[TASK INPUT — start]

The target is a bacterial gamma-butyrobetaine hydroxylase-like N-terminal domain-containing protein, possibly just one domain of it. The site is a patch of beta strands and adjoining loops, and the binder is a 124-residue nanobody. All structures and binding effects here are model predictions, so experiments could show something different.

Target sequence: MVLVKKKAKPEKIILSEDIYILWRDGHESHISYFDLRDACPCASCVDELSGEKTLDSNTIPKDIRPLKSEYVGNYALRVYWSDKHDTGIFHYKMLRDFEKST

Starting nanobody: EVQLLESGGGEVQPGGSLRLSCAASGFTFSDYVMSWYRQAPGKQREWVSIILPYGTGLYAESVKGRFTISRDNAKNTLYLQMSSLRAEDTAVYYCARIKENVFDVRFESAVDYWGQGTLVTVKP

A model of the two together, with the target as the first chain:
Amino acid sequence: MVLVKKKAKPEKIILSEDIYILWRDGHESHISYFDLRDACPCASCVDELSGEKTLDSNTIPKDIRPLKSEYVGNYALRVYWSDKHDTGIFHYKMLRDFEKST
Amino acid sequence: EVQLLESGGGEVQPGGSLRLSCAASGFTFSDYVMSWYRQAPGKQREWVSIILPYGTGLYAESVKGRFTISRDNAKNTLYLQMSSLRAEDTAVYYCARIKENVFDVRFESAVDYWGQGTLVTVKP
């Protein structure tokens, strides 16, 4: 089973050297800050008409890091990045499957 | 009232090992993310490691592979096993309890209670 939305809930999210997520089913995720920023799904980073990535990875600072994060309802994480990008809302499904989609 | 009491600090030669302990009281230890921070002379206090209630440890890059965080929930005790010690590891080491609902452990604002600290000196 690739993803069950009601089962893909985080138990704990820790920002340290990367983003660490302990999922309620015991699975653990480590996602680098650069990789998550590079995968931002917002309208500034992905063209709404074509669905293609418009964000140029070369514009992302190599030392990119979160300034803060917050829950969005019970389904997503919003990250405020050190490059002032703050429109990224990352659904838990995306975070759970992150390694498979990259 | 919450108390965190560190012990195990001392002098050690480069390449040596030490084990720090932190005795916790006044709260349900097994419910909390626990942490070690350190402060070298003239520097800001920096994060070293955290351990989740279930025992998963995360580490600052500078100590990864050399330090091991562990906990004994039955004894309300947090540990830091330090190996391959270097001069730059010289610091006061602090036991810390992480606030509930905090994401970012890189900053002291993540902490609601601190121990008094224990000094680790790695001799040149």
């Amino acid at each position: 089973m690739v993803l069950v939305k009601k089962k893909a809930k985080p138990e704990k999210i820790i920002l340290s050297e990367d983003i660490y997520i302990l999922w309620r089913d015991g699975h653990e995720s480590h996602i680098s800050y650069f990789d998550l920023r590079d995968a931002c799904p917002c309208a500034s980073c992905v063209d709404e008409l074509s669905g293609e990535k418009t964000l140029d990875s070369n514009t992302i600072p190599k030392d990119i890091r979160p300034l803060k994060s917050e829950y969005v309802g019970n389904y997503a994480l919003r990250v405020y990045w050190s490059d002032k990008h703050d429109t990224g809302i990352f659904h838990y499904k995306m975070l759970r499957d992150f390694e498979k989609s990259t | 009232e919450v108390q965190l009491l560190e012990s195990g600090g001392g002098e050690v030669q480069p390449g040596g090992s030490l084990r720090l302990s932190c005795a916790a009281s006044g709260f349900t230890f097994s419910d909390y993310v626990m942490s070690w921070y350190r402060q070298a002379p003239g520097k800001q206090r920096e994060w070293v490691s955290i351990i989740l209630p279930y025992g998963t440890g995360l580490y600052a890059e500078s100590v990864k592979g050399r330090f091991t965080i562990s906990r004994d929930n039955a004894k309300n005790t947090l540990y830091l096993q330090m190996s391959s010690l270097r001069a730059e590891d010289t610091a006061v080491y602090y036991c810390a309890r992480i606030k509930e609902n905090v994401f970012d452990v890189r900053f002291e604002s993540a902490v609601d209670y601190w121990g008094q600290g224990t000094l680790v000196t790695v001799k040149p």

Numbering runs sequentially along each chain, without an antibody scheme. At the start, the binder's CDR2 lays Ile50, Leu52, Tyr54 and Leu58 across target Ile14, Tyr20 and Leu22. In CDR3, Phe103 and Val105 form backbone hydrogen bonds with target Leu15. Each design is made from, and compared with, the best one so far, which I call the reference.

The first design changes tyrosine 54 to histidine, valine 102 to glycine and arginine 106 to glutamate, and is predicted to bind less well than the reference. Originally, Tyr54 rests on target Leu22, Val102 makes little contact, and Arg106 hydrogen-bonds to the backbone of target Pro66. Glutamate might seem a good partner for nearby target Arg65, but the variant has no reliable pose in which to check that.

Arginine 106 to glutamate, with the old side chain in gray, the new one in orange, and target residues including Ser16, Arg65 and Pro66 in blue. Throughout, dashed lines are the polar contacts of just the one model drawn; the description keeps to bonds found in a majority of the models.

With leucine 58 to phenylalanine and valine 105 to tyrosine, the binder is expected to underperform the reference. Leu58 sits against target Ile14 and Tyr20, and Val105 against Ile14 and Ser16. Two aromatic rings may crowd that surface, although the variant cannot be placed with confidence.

[TASK INPUT — finish]
[TASK INPUT — start]

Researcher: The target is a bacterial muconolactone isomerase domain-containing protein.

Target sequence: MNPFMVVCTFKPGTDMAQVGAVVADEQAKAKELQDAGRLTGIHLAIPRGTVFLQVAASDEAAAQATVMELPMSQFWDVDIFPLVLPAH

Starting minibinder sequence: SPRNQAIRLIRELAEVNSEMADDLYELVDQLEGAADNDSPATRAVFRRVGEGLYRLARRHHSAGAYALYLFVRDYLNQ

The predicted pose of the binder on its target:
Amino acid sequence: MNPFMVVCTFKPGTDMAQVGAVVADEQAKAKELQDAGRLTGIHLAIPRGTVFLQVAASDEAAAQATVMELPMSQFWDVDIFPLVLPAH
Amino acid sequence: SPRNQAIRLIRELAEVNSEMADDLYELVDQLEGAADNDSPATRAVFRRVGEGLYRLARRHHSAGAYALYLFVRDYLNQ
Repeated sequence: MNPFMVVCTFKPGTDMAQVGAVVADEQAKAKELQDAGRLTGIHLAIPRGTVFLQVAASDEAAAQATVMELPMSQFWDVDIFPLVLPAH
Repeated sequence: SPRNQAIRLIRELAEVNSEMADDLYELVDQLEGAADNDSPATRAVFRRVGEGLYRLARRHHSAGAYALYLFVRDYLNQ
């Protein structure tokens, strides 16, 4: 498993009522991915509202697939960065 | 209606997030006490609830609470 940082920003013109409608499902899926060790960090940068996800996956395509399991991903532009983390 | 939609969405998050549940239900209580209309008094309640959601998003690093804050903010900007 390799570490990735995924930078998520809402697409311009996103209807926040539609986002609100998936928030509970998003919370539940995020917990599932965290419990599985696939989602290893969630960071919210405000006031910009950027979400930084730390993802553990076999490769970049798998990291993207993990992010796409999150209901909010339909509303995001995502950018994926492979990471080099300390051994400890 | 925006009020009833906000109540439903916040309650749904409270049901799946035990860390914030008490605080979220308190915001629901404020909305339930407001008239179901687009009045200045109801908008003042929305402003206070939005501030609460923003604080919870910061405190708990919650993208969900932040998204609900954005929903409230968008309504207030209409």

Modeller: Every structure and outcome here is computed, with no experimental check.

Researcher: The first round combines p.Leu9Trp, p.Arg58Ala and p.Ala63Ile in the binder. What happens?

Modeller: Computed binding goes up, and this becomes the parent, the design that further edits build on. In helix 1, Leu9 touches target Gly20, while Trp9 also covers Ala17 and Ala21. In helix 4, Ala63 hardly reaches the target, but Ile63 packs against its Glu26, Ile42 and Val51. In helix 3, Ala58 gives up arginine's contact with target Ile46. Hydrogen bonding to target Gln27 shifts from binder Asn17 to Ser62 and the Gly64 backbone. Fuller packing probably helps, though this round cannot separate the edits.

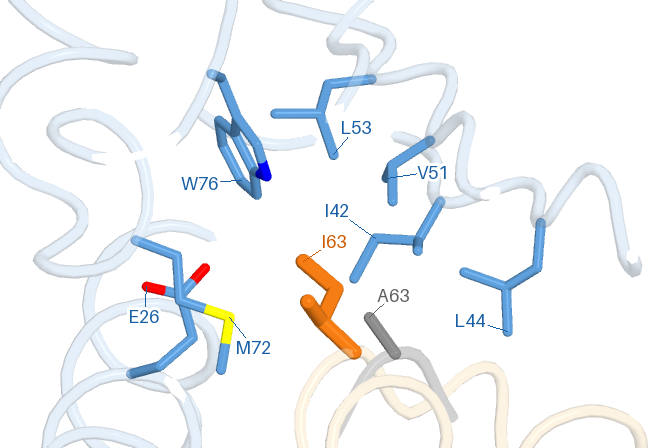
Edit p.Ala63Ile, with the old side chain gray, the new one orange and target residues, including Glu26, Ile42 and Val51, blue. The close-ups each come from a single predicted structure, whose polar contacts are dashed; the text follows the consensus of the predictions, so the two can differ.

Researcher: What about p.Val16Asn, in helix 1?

[TASK INPUT — finish]

• _EXERCISE DESCRIPTION_:
Copy all lines from the entries that contain the word "nanobody".

• _EXERCISE OUTPUT_:
The target is a bacterial gamma-butyrobetaine hydroxylase-like N-terminal domain-containing protein, possibly just one domain of it. The site is a patch of beta strands and adjoining loops, and the binder is a 124-residue nanobody. All structures and binding effects here are model predictions, so experiments could show something different.
Starting nanobody: EVQLLESGGGEVQPGGSLRLSCAASGFTFSDYVMSWYRQAPGKQREWVSIILPYGTGLYAESVKGRFTISRDNAKNTLYLQMSSLRAEDTAVYYCARIKENVFDVRFESAVDYWGQGTLVTVKP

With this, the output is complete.